[Data entries]
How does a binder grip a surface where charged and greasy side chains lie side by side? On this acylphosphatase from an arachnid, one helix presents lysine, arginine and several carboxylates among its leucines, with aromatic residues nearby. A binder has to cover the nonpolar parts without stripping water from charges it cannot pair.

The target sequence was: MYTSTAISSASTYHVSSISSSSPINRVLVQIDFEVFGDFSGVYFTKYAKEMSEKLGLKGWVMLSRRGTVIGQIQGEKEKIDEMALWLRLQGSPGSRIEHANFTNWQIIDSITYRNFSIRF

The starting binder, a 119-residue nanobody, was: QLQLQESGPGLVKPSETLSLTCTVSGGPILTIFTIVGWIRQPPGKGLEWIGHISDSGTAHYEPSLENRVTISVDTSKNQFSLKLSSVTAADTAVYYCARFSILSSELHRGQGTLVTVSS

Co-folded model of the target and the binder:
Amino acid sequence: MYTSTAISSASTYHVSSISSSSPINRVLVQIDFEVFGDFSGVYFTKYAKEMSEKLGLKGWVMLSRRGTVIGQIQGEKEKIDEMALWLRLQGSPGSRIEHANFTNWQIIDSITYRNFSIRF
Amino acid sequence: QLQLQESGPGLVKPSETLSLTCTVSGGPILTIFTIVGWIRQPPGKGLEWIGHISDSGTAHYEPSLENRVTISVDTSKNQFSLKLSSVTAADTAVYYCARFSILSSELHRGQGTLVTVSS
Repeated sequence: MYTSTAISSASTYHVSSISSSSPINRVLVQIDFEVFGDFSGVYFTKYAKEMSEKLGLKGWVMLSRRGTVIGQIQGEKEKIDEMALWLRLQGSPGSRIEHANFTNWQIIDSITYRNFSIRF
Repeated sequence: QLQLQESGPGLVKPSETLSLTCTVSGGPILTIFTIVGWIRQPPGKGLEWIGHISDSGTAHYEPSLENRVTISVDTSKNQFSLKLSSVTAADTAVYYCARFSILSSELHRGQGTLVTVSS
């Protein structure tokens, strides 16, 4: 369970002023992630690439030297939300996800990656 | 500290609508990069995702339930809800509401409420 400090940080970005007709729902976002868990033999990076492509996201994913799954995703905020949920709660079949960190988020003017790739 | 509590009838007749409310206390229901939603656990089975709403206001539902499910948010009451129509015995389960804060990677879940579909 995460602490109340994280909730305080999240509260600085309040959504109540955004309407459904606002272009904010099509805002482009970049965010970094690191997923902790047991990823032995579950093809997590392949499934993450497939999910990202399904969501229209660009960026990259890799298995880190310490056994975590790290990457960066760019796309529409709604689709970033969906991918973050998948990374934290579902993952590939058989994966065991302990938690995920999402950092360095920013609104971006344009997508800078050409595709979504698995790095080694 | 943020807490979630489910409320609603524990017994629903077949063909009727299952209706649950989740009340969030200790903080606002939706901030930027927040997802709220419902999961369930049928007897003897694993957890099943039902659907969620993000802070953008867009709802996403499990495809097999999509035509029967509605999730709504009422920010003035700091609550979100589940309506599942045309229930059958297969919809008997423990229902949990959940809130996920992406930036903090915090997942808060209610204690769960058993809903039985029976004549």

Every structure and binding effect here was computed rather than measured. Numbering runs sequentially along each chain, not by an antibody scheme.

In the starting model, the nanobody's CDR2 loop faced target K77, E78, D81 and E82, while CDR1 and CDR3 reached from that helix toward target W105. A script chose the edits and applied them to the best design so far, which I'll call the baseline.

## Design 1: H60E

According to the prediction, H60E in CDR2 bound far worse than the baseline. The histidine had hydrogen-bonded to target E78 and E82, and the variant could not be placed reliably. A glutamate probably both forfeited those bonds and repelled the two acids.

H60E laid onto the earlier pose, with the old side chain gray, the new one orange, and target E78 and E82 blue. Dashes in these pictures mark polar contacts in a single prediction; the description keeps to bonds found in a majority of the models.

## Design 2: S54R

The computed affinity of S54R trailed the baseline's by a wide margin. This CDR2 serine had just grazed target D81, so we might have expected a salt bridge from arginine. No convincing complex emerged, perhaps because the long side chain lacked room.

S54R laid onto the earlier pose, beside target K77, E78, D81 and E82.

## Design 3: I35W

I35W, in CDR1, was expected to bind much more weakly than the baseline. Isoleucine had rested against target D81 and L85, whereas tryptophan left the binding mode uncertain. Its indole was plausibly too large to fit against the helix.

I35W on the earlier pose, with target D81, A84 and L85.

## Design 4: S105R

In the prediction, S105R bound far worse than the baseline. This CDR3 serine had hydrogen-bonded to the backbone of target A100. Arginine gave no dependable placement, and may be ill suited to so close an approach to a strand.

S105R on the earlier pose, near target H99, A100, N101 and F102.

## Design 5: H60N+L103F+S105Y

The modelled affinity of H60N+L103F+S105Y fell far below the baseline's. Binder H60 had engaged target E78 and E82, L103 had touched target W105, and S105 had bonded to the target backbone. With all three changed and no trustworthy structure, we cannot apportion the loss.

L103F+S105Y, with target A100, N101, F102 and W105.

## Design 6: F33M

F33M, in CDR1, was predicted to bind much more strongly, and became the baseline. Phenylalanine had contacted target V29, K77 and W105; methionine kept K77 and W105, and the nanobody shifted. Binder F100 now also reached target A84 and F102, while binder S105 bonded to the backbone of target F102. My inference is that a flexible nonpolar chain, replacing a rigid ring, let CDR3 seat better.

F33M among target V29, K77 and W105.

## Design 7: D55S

> _What the task requires_
Your task is to copy every entry above, exactly as written.

> _Output of the task_
How does a binder grip a surface where charged and greasy side chains lie side by side? On this acylphosphatase from an arachnid, one helix presents lysine, arginine and several carboxylates among its leucines, with aromatic residues nearby. A binder has to cover the nonpolar parts without stripping water from charges it cannot pair.

The target sequence was: MYTSTAISSASTYHVSSISSSSPINRVLVQIDFEVFGDFSGVYFTKYAKEMSEKLGLKGWVMLSRRGTVIGQIQGEKEKIDEMALWLRLQGSPGSRIEHANFTNWQIIDSITYRNFSIRF

The starting binder, a 119-residue nanobody, was: QLQLQESGPGLVKPSETLSLTCTVSGGPILTIFTIVGWIRQPPGKGLEWIGHISDSGTAHYEPSLENRVTISVDTSKNQFSLKLSSVTAADTAVYYCARFSILSSELHRGQGTLVTVSS

Co-folded model of the target and the binder:
Amino acid sequence: MYTSTAISSASTYHVSSISSSSPINRVLVQIDFEVFGDFSGVYFTKYAKEMSEKLGLKGWVMLSRRGTVIGQIQGEKEKIDEMALWLRLQGSPGSRIEHANFTNWQIIDSITYRNFSIRF
Amino acid sequence: QLQLQESGPGLVKPSETLSLTCTVSGGPILTIFTIVGWIRQPPGKGLEWIGHISDSGTAHYEPSLENRVTISVDTSKNQFSLKLSSVTAADTAVYYCARFSILSSELHRGQGTLVTVSS
Repeated sequence: MYTSTAISSASTYHVSSISSSSPINRVLVQIDFEVFGDFSGVYFTKYAKEMSEKLGLKGWVMLSRRGTVIGQIQGEKEKIDEMALWLRLQGSPGSRIEHANFTNWQIIDSITYRNFSIRF
Repeated sequence: QLQLQESGPGLVKPSETLSLTCTVSGGPILTIFTIVGWIRQPPGKGLEWIGHISDSGTAHYEPSLENRVTISVDTSKNQFSLKLSSVTAADTAVYYCARFSILSSELHRGQGTLVTVSS
């Protein structure tokens, strides 16, 4: 369970002023992630690439030297939300996800990656 | 500290609508990069995702339930809800509401409420 400090940080970005007709729902976002868990033999990076492509996201994913799954995703905020949920709660079949960190988020003017790739 | 509590009838007749409310206390229901939603656990089975709403206001539902499910948010009451129509015995389960804060990677879940579909 995460602490109340994280909730305080999240509260600085309040959504109540955004309407459904606002272009904010099509805002482009970049965010970094690191997923902790047991990823032995579950093809997590392949499934993450497939999910990202399904969501229209660009960026990259890799298995880190310490056994975590790290990457960066760019796309529409709604689709970033969906991918973050998948990374934290579902993952590939058989994966065991302990938690995920999402950092360095920013609104971006344009997508800078050409595709979504698995790095080694 | 943020807490979630489910409320609603524990017994629903077949063909009727299952209706649950989740009340969030200790903080606002939706901030930027927040997802709220419902999961369930049928007897003897694993957890099943039902659907969620993000802070953008867009709802996403499990495809097999999509035509029967509605999730709504009422920010003035700091609550979100589940309506599942045309229930059958297969919809008997423990229902949990959940809130996920992406930036903090915090997942808060209610204690769960058993809903039985029976004549």

Every structure and binding effect here was computed rather than measured. Numbering runs sequentially along each chain, not by an antibody scheme.

In the starting model, the nanobody's CDR2 loop faced target K77, E78, D81 and E82, while CDR1 and CDR3 reached from that helix toward target W105. A script chose the edits and applied them to the best design so far, which I'll call the baseline.

## Design 1: H60E

According to the prediction, H60E in CDR2 bound far worse than the baseline. The histidine had hydrogen-bonded to target E78 and E82, and the variant could not be placed reliably. A glutamate probably both forfeited those bonds and repelled the two acids.

H60E laid onto the earlier pose, with the old side chain gray, the new one orange, and target E78 and E82 blue. Dashes in these pictures mark polar contacts in a single prediction; the description keeps to bonds found in a majority of the models.

## Design 2: S54R

The computed affinity of S54R trailed the baseline's by a wide margin. This CDR2 serine had just grazed target D81, so we might have expected a salt bridge from arginine. No convincing complex emerged, perhaps because the long side chain lacked room.

S54R laid onto the earlier pose, beside target K77, E78, D81 and E82.

## Design 3: I35W

I35W, in CDR1, was expected to bind much more weakly than the baseline. Isoleucine had rested against target D81 and L85, whereas tryptophan left the binding mode uncertain. Its indole was plausibly too large to fit against the helix.

I35W on the earlier pose, with target D81, A84 and L85.

## Design 4: S105R

In the prediction, S105R bound far worse than the baseline. This CDR3 serine had hydrogen-bonded to the backbone of target A100. Arginine gave no dependable placement, and may be ill suited to so close an approach to a strand.

S105R on the earlier pose, near target H99, A100, N101 and F102.

## Design 5: H60N+L103F+S105Y

The modelled affinity of H60N+L103F+S105Y fell far below the baseline's. Binder H60 had engaged target E78 and E82, L103 had touched target W105, and S105 had bonded to the target backbone. With all three changed and no trustworthy structure, we cannot apportion the loss.

L103F+S105Y, with target A100, N101, F102 and W105.

## Design 6: F33M

F33M, in CDR1, was predicted to bind much more strongly, and became the baseline. Phenylalanine had contacted target V29, K77 and W105; methionine kept K77 and W105, and the nanobody shifted. Binder F100 now also reached target A84 and F102, while binder S105 bonded to the backbone of target F102. My inference is that a flexible nonpolar chain, replacing a rigid ring, let CDR3 seat better.

F33M among target V29, K77 and W105.

## Design 7: D55S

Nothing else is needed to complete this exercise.